Chance of 2013 return: 75%

Liriano, under scores of watchful eyes.
Francisco Liriano
Obviously, how the southpaw performs in the stretch run will have a lot to do with Williams’ interest in bringing him back. But in the midst of a disappointing season, (0.7 WAR/$3.2 million value), Liriano could jump at a Floyd-like deal (an escalating, three-year, $24 million contract, let's say). That way, Williams will keep his man and, as an added bonus, potentially torment the rival Minnesota Twins three or four times per season directly.
Chance of 2013 return: 35%


Kevin Youkilis
Yolk is a tough call, as for all the life he breathed initially into the White Sox, he’s still just a 1.2 WAR/$5.4 million player so far this season. Granted, he could sit the rest of the year and remain quite a steal for Williams, who is paying just $1 million for the sweaty one in 2012. His $13 million option in 2013 is another matter entirely, and short of Yolk wanting so badly to stay some sort of Sox that he accepts a Visquelian veteran’s package (let’s say a drop to $4 million), he’ll be gone. Shame, because it’s hard to imagine Brent Morel being any less Morellian in 2013, and I’d wager that $6 million would keep Yolk in Chicago.
Chance of 2013 return: 20%

Snapshots like these will become  increasingly rare in the Dog Days.
Brett Myers
Myers was a gratuitous addition, to the degree that if Jesse Crain hadn't been alternating injured obliques all season long, Myers wouldn't have been added at all. That said, the righthanded veteran has blossomed into an ideal and efficient setup man for rookie Addison Reed. In order for a monstrous 2013 option ($10 million) to kick in, Myers needs to finish 45 games in 2012; he’s at 32 at this point and it would take an absolute implosion by Reed for Myers to finish more than 12 additional games for the White Sox from here.

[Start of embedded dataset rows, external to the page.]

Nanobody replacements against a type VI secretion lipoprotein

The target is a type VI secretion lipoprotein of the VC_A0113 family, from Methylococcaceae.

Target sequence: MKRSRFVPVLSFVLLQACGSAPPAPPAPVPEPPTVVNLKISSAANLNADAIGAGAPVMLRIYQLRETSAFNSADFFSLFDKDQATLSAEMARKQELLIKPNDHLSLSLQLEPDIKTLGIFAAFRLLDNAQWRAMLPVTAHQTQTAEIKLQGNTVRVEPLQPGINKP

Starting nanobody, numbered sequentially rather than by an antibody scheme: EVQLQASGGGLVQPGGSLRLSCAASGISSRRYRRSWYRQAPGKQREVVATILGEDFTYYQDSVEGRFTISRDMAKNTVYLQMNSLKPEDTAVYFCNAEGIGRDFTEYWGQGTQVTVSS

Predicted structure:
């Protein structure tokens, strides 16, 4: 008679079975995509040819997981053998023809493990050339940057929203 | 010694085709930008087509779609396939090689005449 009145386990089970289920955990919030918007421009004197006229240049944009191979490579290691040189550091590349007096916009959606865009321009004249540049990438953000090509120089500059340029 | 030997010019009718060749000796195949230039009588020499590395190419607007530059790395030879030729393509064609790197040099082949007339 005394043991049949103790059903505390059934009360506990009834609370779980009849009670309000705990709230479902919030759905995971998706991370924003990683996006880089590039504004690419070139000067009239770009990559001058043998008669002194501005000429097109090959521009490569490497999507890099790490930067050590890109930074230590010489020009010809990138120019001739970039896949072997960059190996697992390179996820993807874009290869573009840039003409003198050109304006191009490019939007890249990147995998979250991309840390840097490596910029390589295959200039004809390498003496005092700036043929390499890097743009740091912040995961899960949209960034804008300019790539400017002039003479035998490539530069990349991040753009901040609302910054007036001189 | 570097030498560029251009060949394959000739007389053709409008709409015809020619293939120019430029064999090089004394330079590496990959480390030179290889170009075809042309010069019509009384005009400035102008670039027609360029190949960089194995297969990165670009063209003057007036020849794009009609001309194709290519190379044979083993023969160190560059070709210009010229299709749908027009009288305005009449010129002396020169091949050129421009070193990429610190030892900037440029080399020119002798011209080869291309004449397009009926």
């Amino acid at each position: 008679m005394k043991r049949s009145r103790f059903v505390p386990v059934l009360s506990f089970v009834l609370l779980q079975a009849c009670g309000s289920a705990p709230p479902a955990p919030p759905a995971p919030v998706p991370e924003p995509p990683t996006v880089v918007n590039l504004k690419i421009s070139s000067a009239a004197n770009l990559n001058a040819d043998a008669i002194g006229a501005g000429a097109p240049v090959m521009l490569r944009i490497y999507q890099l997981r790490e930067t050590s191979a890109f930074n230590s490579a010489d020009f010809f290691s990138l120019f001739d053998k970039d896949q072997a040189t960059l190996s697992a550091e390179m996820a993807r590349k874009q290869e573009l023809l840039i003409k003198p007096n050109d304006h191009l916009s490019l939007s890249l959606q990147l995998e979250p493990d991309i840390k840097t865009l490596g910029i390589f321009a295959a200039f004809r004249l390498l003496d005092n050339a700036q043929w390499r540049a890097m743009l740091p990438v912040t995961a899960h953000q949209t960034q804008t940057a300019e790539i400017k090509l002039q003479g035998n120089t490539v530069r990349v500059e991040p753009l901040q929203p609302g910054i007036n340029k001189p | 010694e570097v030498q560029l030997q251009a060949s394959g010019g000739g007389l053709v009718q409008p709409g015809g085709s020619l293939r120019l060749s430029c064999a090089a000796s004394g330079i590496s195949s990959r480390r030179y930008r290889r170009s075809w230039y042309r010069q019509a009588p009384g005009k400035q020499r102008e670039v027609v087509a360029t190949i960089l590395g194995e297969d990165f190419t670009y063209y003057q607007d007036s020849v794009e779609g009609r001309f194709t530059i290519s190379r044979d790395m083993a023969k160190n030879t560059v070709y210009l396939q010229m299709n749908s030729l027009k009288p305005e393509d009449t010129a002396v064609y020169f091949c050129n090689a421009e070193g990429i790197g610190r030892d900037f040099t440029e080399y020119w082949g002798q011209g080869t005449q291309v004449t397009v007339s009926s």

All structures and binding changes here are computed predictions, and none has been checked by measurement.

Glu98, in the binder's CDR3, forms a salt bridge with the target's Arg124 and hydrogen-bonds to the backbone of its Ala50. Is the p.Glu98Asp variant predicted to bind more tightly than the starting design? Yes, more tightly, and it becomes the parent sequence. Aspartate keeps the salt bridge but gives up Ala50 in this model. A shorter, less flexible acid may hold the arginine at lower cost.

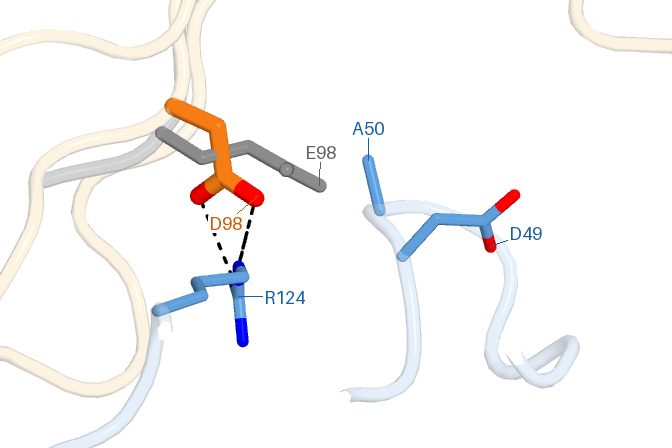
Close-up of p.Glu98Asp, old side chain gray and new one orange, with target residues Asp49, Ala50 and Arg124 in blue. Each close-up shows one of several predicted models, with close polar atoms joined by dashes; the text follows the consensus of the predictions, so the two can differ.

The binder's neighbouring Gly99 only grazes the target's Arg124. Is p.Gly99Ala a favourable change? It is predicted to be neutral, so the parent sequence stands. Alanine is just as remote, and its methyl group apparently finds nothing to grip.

Myers has provided more than .05 WAR per game for the White Sox (per Baseball-Reference), but even that unlikely clip (Myers is just a 0.2 WAR performer on the season overall) won’t make him a good buy in 2013.
Chance of 2013 return: 5%

You guys are really asking me if I'll be back?
Orlando Hudson
Wait, Hudson wasn't on Daryl's short list. No respect for the O-Dog, Dutchman? Sheesh.
Chance of 2013 return: Less than zero.







NOTE: Unless otherwise specified, WAR figures cited are a supermix of Baseball-Reference, FanGraphs and Baseball Prospectus. Per-WAR dollar figures come via FanGraphs: $4.5 million per 1.0 WAR.